_TASK ITEM_:
Write out exactly the lines of the entries below, from the first through the line containing "In silico complex, binder", and nothing beyond them.

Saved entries
┏━━

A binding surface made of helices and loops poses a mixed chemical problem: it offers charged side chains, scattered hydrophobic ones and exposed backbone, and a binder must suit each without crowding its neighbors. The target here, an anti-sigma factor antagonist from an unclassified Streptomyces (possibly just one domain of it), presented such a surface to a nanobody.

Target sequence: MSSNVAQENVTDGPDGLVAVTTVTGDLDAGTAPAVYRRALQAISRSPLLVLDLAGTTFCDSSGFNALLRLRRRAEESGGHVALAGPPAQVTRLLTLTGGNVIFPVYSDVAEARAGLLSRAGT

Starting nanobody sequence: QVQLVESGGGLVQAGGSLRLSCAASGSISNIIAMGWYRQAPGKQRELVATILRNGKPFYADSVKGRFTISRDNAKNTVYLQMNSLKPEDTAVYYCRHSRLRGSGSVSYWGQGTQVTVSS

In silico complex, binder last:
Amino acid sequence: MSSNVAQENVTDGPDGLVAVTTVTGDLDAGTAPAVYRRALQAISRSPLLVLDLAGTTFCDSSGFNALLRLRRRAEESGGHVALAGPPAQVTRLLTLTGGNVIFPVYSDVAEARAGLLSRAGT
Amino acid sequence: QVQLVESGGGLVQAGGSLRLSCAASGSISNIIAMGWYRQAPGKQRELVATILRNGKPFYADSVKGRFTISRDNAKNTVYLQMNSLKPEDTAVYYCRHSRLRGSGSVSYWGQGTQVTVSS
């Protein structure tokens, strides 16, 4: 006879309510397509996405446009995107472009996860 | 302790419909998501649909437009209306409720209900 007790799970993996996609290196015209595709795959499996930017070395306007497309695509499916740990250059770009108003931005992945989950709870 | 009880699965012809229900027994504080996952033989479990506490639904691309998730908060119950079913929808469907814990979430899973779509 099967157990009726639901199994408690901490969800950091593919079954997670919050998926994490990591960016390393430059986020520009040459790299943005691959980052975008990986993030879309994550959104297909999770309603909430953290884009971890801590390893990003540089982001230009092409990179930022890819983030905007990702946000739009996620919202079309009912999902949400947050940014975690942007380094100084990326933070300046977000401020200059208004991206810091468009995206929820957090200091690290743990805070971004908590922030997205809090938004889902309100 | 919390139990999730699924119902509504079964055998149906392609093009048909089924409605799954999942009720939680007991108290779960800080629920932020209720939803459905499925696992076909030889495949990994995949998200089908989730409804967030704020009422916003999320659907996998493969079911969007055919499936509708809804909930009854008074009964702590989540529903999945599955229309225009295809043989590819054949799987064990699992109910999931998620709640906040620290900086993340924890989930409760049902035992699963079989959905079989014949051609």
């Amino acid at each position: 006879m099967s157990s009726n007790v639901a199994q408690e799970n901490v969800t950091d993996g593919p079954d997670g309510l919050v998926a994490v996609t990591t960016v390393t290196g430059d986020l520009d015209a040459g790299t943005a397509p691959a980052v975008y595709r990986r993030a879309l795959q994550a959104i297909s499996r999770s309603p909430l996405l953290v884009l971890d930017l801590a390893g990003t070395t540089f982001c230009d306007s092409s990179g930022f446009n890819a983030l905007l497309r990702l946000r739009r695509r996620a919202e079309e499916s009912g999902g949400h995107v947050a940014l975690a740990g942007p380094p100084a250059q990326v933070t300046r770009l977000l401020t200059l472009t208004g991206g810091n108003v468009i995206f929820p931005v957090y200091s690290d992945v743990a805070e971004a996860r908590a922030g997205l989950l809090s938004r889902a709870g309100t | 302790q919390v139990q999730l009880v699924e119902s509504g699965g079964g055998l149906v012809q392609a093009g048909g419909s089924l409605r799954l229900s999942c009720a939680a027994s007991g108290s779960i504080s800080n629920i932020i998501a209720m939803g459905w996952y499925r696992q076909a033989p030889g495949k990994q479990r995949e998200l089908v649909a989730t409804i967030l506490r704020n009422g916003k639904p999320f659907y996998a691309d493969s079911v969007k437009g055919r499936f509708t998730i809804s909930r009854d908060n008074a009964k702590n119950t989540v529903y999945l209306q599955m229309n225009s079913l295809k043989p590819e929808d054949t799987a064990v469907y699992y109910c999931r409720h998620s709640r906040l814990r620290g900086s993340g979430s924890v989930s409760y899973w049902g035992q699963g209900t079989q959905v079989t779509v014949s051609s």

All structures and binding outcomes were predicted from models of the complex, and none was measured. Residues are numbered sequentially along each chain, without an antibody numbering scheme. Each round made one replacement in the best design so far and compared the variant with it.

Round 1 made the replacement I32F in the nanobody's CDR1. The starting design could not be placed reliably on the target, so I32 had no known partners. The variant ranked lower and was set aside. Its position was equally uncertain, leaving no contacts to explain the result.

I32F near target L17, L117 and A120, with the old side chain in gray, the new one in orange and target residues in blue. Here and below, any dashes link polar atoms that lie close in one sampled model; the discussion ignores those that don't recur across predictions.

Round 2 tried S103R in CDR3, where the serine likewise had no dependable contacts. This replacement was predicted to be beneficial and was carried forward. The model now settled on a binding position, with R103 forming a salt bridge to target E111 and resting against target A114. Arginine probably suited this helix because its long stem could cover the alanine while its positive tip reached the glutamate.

┗━━

_RESULT_:
A binding surface made of helices and loops poses a mixed chemical problem: it offers charged side chains, scattered hydrophobic ones and exposed backbone, and a binder must suit each without crowding its neighbors. The target here, an anti-sigma factor antagonist from an unclassified Streptomyces (possibly just one domain of it), presented such a surface to a nanobody.

Target sequence: MSSNVAQENVTDGPDGLVAVTTVTGDLDAGTAPAVYRRALQAISRSPLLVLDLAGTTFCDSSGFNALLRLRRRAEESGGHVALAGPPAQVTRLLTLTGGNVIFPVYSDVAEARAGLLSRAGT

Starting nanobody sequence: QVQLVESGGGLVQAGGSLRLSCAASGSISNIIAMGWYRQAPGKQRELVATILRNGKPFYADSVKGRFTISRDNAKNTVYLQMNSLKPEDTAVYYCRHSRLRGSGSVSYWGQGTQVTVSS

In silico complex, binder last:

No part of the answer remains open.